Microstructural Insights into Ethylene Glycol‐Mediated Polyether Polyols Using Double Metal Cyanide Catalyst

Abstract

AbstractPolyether polyols are well established category of polymers, which are synthesized via ring opening polymerization (ROP) industrially using Double Metal Cyanide (DMC) catalyst with glycols as initiators. Establishing the role of glycol in initiation and its involvement in the polymer chain during the ROP of propylene oxide (PO) via DMC catalysis is of utmost importance. In this work, the experimental method is established to understand the role of ethylene glycol (EG) and its participation during initiation and chain propagation.
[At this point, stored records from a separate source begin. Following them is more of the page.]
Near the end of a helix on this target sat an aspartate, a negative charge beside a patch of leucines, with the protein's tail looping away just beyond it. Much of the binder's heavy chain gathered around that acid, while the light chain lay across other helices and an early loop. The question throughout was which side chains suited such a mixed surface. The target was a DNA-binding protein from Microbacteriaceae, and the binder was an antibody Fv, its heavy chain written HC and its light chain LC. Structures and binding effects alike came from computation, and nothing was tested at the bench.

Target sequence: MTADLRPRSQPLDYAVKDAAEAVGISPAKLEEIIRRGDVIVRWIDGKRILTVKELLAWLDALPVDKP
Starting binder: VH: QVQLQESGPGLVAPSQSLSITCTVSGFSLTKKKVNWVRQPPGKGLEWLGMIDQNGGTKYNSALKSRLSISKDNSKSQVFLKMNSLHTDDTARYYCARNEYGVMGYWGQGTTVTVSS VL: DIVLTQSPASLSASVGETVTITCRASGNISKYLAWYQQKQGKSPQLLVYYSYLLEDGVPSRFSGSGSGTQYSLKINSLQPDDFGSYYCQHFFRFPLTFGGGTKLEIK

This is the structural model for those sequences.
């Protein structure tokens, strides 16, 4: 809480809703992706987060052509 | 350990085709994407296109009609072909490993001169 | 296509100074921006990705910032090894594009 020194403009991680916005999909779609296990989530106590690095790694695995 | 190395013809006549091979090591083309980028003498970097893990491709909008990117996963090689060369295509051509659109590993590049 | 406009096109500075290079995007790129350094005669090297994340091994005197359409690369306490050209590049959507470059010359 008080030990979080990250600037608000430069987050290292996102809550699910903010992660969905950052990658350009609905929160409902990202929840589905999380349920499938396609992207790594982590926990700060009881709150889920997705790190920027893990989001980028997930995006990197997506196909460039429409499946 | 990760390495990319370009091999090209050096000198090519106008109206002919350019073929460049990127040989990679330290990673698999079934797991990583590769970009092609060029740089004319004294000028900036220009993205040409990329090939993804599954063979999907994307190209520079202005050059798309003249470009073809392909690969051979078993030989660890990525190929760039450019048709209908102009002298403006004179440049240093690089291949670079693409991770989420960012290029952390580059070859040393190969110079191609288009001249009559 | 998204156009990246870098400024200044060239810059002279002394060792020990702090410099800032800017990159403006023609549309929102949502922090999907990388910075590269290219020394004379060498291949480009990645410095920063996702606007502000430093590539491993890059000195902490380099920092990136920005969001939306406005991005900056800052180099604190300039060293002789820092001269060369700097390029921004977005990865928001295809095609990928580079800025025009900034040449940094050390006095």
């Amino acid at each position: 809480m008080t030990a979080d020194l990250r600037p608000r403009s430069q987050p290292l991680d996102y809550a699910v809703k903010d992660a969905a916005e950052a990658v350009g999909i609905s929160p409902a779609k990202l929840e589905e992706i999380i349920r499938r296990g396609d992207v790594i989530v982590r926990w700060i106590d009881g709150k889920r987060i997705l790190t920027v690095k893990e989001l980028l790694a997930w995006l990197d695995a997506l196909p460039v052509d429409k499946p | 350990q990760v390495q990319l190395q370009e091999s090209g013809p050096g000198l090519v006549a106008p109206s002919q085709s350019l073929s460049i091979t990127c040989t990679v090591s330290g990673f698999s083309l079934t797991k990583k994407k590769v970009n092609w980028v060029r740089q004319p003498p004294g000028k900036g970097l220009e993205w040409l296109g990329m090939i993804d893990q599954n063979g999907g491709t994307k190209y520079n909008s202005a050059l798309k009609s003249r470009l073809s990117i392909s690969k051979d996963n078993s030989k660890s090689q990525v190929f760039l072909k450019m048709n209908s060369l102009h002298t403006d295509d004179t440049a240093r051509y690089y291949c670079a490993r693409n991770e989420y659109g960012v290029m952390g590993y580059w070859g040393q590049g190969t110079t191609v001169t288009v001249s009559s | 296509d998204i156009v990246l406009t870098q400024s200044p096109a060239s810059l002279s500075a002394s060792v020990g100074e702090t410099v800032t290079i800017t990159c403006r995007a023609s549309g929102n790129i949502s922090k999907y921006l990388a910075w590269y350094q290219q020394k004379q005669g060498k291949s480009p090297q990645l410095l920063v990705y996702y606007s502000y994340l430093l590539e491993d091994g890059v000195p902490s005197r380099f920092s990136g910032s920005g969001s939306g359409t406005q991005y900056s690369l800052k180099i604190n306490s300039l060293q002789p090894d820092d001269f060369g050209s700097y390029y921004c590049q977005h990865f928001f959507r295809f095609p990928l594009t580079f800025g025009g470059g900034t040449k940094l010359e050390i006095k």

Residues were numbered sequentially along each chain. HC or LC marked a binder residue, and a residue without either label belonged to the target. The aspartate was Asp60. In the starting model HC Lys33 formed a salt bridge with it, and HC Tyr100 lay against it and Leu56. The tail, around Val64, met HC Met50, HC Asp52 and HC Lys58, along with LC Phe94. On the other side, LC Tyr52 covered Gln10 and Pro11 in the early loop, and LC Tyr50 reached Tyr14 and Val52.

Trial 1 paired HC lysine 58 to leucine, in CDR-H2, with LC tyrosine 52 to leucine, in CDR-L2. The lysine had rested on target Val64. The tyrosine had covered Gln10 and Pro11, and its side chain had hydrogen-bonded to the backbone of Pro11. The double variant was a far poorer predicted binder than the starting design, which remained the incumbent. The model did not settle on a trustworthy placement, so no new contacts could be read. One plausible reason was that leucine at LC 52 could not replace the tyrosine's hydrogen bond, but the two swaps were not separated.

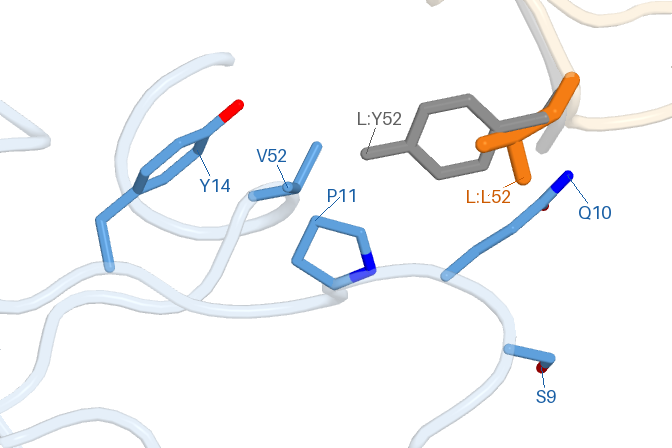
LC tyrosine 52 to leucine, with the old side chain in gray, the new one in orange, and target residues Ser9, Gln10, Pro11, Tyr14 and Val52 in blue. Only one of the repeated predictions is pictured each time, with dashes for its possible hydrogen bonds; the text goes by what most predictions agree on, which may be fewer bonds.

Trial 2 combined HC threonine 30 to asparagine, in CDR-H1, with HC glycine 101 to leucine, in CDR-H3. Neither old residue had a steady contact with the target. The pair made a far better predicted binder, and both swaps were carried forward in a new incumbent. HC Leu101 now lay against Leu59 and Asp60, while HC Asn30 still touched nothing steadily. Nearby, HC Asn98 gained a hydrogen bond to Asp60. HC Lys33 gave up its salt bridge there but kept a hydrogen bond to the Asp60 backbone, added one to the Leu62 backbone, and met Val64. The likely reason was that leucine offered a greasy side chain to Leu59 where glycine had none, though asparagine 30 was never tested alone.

Furthermore, the microstructure analysis of synthesized polyether polyols reveals that ethylene glycol initiates from both sides and participated in random copolymerization besides its role as an initiator in the polymeric backbone during the ROP of PO. Also, in‐depth studies of the polymeric microstructural distribution are carried out using 1H‐1H COSY, 1H‐13C HMQC, and 1H‐13C HMBC with the aid of multi‐pulse 2D correlation techniques along with carbon‐13 NMR chemical shifts. In‐depth understanding of the microstructure of the polyether polyols is established with the aid of the obtained polymeric regio‐irregular structures. The reactivity ratios of PO are found to be 0.89 and 0.57 by modified Kelen–Tudos and Fineman–Ross method, respectively, indicating higher reactivity of PO monomer in comparison to EG.